The church office administrator was on my back to get us switched from cassette recording of our worship services to digital and CD format. That's all good, assuming the hardware folks had things in place, which they said they did. But on Tuesday when I started in on the project, found they had not: the software was going hinky, and then the newly-fashioned computer developed its own issues. I lost most of TU dealing with that before I finally threw in the towel. Part of that time-loss was going to our laptop (because it has the software and does a good job making the digital recordings), but it crashed, which had a whole other set of implications for this Sunday (projection in worship). Oh, and by the way, our systems administrator was out with H1N1 (one of those families mentioned above). So I didn't have a ready source of commiseration nor advice.

Also, with him out, we were trying to adjust our print development: no newsletter (fine), but the office administrator had to assemble the bulletin, whilst learning new software (nDesign) on a week with a not-as-usual bulletin (World Communion) and a guest preacher (later-than-usual information).

Also about that time I had another round of the traditional-versus-contemporary worship music conversation. Suffice it to say...it was icing on the cake that was my week.

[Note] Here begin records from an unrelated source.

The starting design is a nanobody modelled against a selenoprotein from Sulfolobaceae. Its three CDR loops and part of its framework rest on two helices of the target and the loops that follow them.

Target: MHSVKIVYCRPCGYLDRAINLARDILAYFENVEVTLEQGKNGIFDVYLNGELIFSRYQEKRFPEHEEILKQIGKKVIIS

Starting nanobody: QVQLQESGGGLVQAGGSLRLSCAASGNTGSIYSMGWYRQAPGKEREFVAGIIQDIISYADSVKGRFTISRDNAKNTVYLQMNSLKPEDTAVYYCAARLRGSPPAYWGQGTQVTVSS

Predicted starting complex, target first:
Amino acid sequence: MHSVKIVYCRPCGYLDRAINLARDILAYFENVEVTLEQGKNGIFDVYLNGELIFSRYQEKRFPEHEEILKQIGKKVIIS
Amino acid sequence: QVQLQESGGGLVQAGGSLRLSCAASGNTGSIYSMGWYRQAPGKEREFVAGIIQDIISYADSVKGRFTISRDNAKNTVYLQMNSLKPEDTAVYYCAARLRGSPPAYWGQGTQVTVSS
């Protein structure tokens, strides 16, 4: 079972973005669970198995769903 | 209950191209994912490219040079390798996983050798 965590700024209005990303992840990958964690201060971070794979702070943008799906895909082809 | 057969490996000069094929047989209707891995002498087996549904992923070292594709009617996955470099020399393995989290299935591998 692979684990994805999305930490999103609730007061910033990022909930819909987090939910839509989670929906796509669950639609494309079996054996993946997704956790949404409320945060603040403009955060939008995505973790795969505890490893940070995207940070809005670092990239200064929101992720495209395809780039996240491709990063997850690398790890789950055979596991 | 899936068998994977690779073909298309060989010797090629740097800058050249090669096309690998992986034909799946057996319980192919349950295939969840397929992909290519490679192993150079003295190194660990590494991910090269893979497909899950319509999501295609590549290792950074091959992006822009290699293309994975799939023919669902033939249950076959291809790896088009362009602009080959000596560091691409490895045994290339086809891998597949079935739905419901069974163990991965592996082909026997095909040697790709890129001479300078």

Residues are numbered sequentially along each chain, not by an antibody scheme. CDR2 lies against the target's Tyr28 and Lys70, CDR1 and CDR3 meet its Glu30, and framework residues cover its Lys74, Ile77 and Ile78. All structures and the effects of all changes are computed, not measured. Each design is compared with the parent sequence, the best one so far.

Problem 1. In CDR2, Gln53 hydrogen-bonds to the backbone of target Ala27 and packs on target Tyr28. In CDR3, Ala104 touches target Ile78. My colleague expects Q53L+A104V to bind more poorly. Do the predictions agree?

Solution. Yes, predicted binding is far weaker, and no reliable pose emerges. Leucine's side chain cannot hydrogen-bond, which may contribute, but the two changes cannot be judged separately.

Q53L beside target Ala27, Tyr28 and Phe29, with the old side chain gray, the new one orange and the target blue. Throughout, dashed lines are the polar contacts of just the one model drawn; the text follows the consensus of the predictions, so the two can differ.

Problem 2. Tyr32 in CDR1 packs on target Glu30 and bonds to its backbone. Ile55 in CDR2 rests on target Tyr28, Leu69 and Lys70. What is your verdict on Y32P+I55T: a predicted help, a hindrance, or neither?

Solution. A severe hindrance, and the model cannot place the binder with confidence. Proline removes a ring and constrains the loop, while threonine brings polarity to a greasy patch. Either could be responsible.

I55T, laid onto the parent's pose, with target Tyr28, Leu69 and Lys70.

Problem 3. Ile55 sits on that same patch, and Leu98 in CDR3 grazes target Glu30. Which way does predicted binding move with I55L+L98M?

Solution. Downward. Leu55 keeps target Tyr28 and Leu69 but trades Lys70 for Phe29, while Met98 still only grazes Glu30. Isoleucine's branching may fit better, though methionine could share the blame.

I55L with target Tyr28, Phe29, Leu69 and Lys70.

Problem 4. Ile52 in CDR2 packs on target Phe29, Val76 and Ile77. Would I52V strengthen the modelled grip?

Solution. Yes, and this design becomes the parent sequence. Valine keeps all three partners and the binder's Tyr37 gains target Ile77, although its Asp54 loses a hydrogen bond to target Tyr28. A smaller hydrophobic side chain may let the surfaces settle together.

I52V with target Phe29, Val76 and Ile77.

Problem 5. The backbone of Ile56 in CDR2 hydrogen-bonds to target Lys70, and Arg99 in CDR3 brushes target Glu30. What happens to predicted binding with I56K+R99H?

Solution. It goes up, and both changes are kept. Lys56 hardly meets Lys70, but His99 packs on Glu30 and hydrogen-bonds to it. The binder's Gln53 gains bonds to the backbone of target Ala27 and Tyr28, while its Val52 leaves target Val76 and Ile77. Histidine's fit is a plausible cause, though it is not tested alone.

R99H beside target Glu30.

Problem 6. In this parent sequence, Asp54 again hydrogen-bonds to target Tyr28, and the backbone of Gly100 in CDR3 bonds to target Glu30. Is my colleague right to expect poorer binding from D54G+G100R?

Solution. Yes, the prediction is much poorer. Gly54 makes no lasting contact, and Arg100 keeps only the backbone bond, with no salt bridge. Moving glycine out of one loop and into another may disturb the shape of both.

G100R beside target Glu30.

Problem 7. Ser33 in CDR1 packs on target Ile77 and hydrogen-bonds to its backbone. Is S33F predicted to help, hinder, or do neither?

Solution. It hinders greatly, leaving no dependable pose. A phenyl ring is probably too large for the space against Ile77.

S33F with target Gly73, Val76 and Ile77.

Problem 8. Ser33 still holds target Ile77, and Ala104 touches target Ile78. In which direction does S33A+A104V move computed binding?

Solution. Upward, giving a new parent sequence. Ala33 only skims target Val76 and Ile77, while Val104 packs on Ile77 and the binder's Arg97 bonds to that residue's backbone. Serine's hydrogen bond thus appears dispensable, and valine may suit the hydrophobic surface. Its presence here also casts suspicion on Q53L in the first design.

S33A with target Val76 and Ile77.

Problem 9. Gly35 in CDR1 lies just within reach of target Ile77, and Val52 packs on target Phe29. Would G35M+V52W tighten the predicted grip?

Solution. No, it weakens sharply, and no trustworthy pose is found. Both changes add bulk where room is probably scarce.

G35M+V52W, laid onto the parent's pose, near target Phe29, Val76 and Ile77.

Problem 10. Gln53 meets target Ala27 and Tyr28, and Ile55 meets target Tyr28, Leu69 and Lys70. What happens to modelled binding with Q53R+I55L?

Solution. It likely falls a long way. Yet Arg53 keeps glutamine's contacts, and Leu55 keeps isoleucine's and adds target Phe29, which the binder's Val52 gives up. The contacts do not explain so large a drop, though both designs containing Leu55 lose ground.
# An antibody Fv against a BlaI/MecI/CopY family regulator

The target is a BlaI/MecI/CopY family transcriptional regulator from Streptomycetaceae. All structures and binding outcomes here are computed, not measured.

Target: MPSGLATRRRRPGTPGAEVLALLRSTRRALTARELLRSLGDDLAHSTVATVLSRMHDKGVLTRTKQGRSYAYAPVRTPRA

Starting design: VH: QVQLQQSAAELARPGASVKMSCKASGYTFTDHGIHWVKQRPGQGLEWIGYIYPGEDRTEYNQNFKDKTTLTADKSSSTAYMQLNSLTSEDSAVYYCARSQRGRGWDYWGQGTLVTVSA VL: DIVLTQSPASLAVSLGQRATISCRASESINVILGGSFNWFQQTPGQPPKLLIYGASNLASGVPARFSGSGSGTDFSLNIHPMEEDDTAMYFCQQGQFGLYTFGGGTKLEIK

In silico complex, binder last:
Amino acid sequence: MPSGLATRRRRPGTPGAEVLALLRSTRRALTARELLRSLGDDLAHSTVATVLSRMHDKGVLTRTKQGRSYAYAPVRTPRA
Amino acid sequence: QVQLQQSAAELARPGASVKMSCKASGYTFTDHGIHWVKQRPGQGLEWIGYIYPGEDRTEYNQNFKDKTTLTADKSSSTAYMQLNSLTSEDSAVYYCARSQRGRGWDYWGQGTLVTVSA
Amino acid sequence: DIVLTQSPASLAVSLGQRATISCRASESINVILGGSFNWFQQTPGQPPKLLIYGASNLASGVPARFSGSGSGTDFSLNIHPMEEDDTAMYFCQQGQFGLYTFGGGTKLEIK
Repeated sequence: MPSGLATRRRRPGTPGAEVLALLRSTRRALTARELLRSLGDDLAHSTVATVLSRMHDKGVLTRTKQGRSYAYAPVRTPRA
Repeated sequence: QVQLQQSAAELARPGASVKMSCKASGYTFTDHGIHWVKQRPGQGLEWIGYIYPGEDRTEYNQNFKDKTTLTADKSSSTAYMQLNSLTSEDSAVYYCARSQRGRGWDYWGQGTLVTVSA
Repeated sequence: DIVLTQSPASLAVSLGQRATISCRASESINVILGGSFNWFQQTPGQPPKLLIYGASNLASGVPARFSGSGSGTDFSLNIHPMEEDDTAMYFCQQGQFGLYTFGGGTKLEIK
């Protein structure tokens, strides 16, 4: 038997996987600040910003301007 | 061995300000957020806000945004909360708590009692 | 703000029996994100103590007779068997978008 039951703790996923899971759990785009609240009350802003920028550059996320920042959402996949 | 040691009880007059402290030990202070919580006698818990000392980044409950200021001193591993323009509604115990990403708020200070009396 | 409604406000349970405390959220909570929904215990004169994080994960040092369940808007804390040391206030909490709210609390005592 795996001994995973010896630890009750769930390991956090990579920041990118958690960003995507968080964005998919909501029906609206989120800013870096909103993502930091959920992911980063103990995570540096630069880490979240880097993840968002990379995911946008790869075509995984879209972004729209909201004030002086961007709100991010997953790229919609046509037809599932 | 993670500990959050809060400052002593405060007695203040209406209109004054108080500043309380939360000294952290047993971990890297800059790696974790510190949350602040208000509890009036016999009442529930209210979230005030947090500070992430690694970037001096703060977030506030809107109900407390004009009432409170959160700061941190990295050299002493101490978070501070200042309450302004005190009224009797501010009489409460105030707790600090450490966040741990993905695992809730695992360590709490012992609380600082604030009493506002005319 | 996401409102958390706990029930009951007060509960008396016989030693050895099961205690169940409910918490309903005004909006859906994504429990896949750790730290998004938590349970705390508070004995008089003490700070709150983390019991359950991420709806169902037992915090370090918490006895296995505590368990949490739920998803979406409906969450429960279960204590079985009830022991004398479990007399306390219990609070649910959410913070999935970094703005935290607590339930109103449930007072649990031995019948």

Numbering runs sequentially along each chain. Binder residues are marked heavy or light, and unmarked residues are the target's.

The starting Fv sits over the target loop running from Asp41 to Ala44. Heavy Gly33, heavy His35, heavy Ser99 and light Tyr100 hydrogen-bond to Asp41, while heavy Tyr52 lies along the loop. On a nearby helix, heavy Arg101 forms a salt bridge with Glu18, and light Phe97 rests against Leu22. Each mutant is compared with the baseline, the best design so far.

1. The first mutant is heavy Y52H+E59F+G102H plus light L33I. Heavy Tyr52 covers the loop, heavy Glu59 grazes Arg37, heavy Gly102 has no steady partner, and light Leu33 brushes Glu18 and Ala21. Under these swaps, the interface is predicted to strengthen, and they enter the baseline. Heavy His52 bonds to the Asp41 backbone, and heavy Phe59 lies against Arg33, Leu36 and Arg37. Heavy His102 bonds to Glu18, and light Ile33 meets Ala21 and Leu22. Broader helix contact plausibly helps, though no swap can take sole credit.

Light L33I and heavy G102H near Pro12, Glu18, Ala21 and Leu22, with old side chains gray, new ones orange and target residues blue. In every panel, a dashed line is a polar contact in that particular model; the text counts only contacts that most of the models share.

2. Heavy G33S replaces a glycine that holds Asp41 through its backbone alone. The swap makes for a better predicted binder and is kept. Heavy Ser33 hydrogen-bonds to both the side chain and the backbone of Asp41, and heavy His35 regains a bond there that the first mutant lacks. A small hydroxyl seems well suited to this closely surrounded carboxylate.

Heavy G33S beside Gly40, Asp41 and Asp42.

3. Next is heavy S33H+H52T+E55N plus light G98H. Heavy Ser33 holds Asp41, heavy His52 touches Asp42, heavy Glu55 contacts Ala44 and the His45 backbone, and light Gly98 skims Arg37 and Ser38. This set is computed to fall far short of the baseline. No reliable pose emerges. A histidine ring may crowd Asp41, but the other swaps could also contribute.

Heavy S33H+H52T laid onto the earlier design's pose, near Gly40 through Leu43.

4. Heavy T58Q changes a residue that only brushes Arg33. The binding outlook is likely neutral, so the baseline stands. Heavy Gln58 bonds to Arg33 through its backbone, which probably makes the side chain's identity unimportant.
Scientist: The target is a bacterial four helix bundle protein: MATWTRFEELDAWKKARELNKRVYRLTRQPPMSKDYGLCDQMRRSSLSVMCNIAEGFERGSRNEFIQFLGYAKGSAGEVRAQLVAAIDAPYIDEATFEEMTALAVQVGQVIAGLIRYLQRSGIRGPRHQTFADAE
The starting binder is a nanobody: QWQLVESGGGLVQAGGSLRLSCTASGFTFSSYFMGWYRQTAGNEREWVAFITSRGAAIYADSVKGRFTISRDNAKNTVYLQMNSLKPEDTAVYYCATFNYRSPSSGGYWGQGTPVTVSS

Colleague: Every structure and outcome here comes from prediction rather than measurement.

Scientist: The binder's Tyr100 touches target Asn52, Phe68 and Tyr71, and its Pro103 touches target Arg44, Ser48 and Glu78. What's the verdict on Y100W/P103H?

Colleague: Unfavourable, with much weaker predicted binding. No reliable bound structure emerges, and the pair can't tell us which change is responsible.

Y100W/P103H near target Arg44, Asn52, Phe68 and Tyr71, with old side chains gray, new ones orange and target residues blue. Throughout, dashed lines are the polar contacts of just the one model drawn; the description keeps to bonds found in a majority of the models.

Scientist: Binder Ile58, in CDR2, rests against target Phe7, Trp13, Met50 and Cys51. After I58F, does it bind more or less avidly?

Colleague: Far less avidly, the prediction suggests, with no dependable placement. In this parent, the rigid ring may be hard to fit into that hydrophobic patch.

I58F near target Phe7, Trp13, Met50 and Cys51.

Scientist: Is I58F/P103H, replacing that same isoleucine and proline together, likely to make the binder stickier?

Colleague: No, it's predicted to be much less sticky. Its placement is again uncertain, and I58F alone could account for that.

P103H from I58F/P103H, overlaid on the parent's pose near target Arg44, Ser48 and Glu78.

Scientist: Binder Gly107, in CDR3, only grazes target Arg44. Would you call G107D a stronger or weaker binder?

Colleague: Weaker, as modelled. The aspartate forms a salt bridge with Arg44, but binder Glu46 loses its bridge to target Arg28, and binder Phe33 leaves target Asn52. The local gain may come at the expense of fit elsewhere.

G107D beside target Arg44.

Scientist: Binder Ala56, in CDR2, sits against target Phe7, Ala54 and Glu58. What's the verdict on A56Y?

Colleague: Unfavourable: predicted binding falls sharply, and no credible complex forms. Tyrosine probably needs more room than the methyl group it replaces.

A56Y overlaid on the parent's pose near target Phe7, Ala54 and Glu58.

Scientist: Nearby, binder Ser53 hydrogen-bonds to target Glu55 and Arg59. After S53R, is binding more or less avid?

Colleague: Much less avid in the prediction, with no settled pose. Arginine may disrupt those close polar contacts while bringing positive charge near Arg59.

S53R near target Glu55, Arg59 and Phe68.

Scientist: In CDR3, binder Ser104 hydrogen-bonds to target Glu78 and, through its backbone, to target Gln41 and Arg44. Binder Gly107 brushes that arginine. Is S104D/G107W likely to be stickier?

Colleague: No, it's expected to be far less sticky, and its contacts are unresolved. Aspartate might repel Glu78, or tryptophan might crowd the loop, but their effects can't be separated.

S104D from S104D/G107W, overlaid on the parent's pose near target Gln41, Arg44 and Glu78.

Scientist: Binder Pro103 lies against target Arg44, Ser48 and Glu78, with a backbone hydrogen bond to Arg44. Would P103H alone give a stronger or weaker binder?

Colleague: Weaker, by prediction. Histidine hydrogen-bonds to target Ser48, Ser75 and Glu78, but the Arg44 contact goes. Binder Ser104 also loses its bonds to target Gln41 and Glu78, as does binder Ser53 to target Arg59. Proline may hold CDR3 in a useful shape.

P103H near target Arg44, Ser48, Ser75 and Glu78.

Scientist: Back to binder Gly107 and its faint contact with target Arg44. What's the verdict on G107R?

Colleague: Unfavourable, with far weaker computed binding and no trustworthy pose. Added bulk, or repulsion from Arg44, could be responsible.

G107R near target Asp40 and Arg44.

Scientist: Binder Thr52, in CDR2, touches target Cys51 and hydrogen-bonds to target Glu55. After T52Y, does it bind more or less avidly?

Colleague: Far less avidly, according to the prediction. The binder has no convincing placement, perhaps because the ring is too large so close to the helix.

All this time, Eli's counselor has been stepping up her work with him and luckily enough he is having a better week with less homework. But we've gone ahead and set an appointment with his doctor to review his case. That's next today.

Rehearsals went great this week. Our newest guitarist for the early service is ready to play for worship, stepping up from simply sitting in on rehearsals. The band has a nice sound. The choir has been work on a hard-as-hell anthem by Kinley Lange (Esto les digo). If the notes weren't hard enough, yeah, it's in Spanish. But they managed to get through it a cappella (did I mention that?) in rehearsal. Plus, we were taking candid photos for a new directory and the website this week. So all that went fine except for the tenor who nearly fainted in rehearsal.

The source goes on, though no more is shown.